### DESCRIPTION OF THE TASK
Keep the pictures out and restate every record exactly.

### PROVIDED DATA
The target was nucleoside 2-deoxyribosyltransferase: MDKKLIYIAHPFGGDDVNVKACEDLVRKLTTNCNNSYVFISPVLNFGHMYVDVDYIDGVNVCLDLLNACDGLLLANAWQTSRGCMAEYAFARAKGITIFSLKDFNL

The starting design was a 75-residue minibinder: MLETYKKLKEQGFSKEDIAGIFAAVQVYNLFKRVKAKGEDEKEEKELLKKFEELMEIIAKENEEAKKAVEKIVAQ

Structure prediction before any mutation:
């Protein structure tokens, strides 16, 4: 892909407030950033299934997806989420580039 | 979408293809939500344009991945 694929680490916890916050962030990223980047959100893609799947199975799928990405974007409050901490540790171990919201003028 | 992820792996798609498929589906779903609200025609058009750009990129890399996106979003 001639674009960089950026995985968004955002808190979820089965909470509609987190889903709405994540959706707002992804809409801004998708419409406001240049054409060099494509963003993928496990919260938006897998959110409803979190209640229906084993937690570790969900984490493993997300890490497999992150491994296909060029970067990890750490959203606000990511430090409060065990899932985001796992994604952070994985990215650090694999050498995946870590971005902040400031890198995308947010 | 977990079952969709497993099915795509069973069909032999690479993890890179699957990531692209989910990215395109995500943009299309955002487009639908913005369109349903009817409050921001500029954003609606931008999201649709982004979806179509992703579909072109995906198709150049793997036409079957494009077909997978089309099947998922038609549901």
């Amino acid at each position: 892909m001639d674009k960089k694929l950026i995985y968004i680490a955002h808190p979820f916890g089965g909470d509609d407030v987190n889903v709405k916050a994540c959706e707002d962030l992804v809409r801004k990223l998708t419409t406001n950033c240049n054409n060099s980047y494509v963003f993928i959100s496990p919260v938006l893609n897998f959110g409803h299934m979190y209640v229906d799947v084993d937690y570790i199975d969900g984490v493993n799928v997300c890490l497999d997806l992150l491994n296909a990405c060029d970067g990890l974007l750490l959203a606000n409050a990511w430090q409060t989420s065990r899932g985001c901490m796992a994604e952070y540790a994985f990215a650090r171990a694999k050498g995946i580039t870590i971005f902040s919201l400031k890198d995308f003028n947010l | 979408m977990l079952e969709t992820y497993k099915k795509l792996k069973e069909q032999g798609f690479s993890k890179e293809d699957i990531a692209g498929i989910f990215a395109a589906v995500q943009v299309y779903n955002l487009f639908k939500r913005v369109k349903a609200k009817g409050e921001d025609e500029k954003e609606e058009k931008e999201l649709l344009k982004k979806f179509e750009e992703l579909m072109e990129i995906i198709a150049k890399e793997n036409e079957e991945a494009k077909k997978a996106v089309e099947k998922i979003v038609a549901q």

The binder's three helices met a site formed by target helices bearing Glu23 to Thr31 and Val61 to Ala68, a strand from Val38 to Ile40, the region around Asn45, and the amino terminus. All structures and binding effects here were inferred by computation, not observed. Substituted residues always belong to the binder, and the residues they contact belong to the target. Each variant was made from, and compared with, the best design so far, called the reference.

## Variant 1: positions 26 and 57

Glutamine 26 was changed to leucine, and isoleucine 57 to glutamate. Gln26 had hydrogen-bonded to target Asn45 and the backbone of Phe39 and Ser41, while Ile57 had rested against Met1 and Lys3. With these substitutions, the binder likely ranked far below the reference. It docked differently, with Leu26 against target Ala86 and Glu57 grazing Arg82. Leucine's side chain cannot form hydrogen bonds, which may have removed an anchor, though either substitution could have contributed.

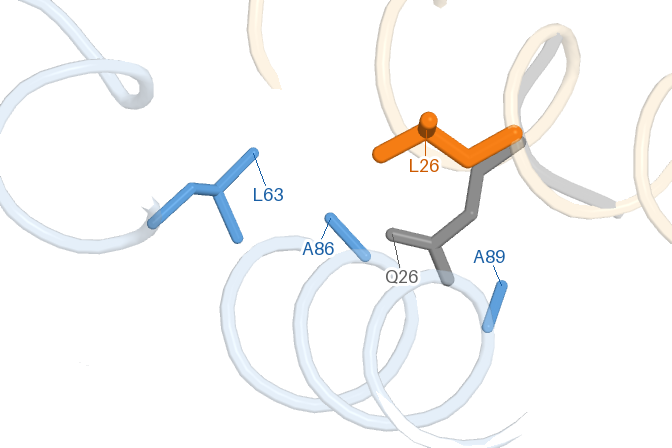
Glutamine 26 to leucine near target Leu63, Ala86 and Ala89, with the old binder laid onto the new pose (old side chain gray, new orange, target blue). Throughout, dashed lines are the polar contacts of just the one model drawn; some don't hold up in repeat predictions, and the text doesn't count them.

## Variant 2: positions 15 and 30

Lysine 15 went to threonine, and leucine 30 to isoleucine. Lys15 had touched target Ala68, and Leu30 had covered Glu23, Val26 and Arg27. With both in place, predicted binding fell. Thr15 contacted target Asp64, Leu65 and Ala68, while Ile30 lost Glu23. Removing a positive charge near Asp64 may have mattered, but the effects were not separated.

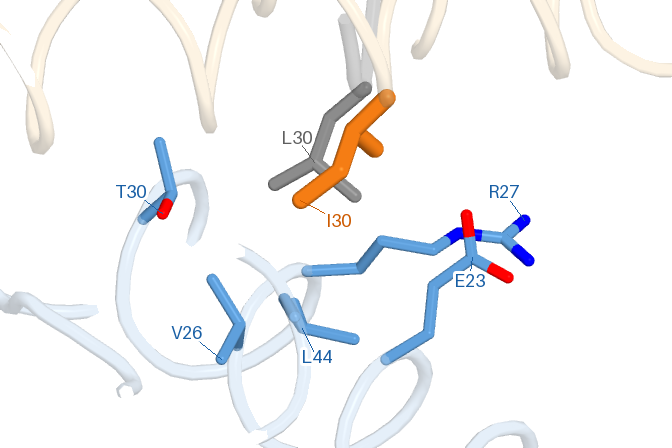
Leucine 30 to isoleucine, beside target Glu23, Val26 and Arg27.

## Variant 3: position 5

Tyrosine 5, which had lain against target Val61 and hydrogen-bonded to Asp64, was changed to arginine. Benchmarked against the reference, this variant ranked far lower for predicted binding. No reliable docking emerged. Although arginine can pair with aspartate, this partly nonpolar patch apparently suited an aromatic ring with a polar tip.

### SOLUTION
The target was nucleoside 2-deoxyribosyltransferase: MDKKLIYIAHPFGGDDVNVKACEDLVRKLTTNCNNSYVFISPVLNFGHMYVDVDYIDGVNVCLDLLNACDGLLLANAWQTSRGCMAEYAFARAKGITIFSLKDFNL

The starting design was a 75-residue minibinder: MLETYKKLKEQGFSKEDIAGIFAAVQVYNLFKRVKAKGEDEKEEKELLKKFEELMEIIAKENEEAKKAVEKIVAQ

Structure prediction before any mutation:
């Protein structure tokens, strides 16, 4: 892909407030950033299934997806989420580039 | 979408293809939500344009991945 694929680490916890916050962030990223980047959100893609799947199975799928990405974007409050901490540790171990919201003028 | 992820792996798609498929589906779903609200025609058009750009990129890399996106979003 001639674009960089950026995985968004955002808190979820089965909470509609987190889903709405994540959706707002992804809409801004998708419409406001240049054409060099494509963003993928496990919260938006897998959110409803979190209640229906084993937690570790969900984490493993997300890490497999992150491994296909060029970067990890750490959203606000990511430090409060065990899932985001796992994604952070994985990215650090694999050498995946870590971005902040400031890198995308947010 | 977990079952969709497993099915795509069973069909032999690479993890890179699957990531692209989910990215395109995500943009299309955002487009639908913005369109349903009817409050921001500029954003609606931008999201649709982004979806179509992703579909072109995906198709150049793997036409079957494009077909997978089309099947998922038609549901």
């Amino acid at each position: 892909m001639d674009k960089k694929l950026i995985y968004i680490a955002h808190p979820f916890g089965g909470d509609d407030v987190n889903v709405k916050a994540c959706e707002d962030l992804v809409r801004k990223l998708t419409t406001n950033c240049n054409n060099s980047y494509v963003f993928i959100s496990p919260v938006l893609n897998f959110g409803h299934m979190y209640v229906d799947v084993d937690y570790i199975d969900g984490v493993n799928v997300c890490l497999d997806l992150l491994n296909a990405c060029d970067g990890l974007l750490l959203a606000n409050a990511w430090q409060t989420s065990r899932g985001c901490m796992a994604e952070y540790a994985f990215a650090r171990a694999k050498g995946i580039t870590i971005f902040s919201l400031k890198d995308f003028n947010l | 979408m977990l079952e969709t992820y497993k099915k795509l792996k069973e069909q032999g798609f690479s993890k890179e293809d699957i990531a692209g498929i989910f990215a395109a589906v995500q943009v299309y779903n955002l487009f639908k939500r913005v369109k349903a609200k009817g409050e921001d025609e500029k954003e609606e058009k931008e999201l649709l344009k982004k979806f179509e750009e992703l579909m072109e990129i995906i198709a150049k890399e793997n036409e079957e991945a494009k077909k997978a996106v089309e099947k998922i979003v038609a549901q």

The binder's three helices met a site formed by target helices bearing Glu23 to Thr31 and Val61 to Ala68, a strand from Val38 to Ile40, the region around Asn45, and the amino terminus. All structures and binding effects here were inferred by computation, not observed. Substituted residues always belong to the binder, and the residues they contact belong to the target. Each variant was made from, and compared with, the best design so far, called the reference.

## Variant 1: positions 26 and 57

Glutamine 26 was changed to leucine, and isoleucine 57 to glutamate. Gln26 had hydrogen-bonded to target Asn45 and the backbone of Phe39 and Ser41, while Ile57 had rested against Met1 and Lys3. With these substitutions, the binder likely ranked far below the reference. It docked differently, with Leu26 against target Ala86 and Glu57 grazing Arg82. Leucine's side chain cannot form hydrogen bonds, which may have removed an anchor, though either substitution could have contributed.

Glutamine 26 to leucine near target Leu63, Ala86 and Ala89, with the old binder laid onto the new pose (old side chain gray, new orange, target blue). Throughout, dashed lines are the polar contacts of just the one model drawn; some don't hold up in repeat predictions, and the text doesn't count them.

## Variant 2: positions 15 and 30

Lysine 15 went to threonine, and leucine 30 to isoleucine. Lys15 had touched target Ala68, and Leu30 had covered Glu23, Val26 and Arg27. With both in place, predicted binding fell. Thr15 contacted target Asp64, Leu65 and Ala68, while Ile30 lost Glu23. Removing a positive charge near Asp64 may have mattered, but the effects were not separated.

Leucine 30 to isoleucine, beside target Glu23, Val26 and Arg27.

## Variant 3: position 5

Tyrosine 5, which had lain against target Val61 and hydrogen-bonded to Asp64, was changed to arginine. Benchmarked against the reference, this variant ranked far lower for predicted binding. No reliable docking emerged. Although arginine can pair with aspartate, this partly nonpolar patch apparently suited an aromatic ring with a polar tip.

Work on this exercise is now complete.